Amato pun tersenyum hangat, dan lagi-lagi Gempa hanya bisa menangis. Antara bahagia dan sedih kini bercampur dalam lubuk hati Gempa.
"K-kenapa? Gem hanya orang asing," kata Gempa pelan.
"Biar Ayah punya alasan jual Taufan ke luar negeri," jawab Amato santai.
"Jahat!" ketus Taufan yang masih tetap dalam posisinya.
Amato dan Mara tertawa. Lalu mereka kembali menatap ke arah Gempa.
"Gempa mau kan jadi adik kecilnya Halilintar dan Taufan?"
'Abi, Umi, apa ini yang Tuhan rencanakan untuk Gem? Apa Gem akan bahagia kali ini?'
"Gempa pasti mau. Jika tidak, aku akan menuntutnya karena luka yang aku dapatkan ini," kata Halilintar yang sejak tadi sudah siuman dengan suara serak. Bahkan dia sempat melihat Taufan yang terdorong oleh Mara dan berakhir dengan Taufan yang sedang cosplay menjadi kain pel itu.

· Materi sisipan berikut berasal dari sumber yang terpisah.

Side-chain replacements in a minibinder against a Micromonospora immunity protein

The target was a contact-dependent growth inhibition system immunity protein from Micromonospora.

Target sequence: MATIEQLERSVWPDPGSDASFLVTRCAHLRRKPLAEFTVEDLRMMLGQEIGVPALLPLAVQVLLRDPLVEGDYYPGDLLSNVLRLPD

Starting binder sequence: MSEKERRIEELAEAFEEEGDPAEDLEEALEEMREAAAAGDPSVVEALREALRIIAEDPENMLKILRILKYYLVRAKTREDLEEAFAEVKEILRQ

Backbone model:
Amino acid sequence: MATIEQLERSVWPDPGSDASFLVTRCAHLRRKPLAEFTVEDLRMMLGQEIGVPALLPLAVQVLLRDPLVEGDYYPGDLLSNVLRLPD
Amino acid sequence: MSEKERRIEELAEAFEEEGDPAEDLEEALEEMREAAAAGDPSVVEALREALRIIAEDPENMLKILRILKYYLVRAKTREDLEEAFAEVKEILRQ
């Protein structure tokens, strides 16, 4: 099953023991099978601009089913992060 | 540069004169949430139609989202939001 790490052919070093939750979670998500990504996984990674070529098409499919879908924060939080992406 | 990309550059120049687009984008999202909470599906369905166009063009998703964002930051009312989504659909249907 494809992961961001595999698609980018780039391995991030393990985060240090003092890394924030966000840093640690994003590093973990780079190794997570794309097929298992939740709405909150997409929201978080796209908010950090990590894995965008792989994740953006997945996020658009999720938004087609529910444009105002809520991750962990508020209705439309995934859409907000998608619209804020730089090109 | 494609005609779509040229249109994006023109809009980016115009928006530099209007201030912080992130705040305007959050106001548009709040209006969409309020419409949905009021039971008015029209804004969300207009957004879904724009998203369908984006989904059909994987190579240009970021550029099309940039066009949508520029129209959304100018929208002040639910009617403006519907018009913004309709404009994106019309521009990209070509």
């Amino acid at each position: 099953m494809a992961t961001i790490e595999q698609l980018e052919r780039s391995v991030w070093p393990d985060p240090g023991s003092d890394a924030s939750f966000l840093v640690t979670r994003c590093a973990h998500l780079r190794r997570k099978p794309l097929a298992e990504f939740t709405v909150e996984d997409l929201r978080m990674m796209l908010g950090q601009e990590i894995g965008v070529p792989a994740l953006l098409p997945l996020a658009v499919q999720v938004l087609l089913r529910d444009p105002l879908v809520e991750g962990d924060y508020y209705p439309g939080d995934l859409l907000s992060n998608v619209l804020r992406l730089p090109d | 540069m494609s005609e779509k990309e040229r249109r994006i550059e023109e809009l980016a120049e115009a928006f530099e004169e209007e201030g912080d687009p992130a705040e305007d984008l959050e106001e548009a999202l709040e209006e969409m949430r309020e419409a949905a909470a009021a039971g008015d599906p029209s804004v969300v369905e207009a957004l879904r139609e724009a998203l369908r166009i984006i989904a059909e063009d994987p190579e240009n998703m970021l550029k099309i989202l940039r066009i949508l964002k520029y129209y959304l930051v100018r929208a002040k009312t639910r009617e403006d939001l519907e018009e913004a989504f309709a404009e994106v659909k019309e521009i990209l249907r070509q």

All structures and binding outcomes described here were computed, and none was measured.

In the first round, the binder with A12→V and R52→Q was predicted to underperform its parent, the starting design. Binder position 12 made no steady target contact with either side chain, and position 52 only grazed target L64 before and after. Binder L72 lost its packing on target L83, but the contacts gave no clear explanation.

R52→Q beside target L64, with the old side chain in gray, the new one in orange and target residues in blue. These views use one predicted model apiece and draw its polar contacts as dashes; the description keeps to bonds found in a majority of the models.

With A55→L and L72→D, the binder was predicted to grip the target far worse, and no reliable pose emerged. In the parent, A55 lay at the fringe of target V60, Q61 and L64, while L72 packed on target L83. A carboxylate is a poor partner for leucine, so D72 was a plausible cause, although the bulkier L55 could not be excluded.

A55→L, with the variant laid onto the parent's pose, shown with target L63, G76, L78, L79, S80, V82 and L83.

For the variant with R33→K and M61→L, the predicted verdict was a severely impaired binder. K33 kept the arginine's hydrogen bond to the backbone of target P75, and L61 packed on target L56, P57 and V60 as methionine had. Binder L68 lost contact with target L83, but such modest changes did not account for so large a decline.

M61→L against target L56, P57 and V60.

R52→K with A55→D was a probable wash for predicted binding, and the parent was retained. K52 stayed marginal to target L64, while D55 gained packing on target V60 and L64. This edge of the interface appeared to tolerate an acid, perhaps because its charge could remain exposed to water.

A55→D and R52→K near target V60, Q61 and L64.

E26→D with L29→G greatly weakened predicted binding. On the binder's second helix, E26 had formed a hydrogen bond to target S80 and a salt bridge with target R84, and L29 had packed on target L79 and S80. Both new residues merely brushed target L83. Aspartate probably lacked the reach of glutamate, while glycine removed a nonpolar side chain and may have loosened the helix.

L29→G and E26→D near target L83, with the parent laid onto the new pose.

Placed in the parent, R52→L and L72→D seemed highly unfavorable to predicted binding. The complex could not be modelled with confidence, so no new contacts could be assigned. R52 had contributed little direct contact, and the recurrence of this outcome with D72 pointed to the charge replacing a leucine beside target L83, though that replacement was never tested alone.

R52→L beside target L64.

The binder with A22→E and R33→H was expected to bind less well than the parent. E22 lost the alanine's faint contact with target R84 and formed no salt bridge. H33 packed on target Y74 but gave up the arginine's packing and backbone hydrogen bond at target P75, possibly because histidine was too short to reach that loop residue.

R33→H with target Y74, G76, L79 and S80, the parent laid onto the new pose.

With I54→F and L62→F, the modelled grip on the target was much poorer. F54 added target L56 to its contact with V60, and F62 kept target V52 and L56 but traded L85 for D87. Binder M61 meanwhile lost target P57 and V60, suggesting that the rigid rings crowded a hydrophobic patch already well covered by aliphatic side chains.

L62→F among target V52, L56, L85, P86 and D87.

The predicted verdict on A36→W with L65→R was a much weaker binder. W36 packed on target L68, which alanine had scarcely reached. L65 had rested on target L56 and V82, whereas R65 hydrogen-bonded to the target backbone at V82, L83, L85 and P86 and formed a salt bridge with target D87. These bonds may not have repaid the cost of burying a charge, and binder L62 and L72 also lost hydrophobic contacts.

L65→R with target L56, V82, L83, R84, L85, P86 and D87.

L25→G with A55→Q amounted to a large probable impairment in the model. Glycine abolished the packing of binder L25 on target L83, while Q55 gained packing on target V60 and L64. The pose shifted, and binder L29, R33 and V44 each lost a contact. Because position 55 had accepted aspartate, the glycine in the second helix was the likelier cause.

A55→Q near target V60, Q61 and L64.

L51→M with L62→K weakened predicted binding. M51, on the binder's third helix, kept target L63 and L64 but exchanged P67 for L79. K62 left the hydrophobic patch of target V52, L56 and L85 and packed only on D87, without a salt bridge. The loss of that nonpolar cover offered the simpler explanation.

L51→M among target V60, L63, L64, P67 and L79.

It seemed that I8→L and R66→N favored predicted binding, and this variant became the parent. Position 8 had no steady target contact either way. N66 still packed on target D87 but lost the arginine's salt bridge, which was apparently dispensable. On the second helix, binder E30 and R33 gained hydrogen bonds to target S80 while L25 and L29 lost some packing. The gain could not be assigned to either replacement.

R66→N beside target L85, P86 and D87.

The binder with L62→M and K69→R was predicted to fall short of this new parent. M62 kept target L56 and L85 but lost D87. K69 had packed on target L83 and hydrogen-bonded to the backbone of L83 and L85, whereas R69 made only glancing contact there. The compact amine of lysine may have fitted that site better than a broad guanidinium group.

Gempa yang melihat Halilintar tersenyum kecil kepadanya langsung membuat Gempa memeluk Halilintar. Dia bahagia sekali. Halilintar baik-baik saja.
"Hiks--- Kak Linlin!"
Halilintar mengelus pelan punggung Gempa. Walaupun tubuhnya masih terasa sakit, namun dia bersyukur bahwa Gempa baik-baik saja.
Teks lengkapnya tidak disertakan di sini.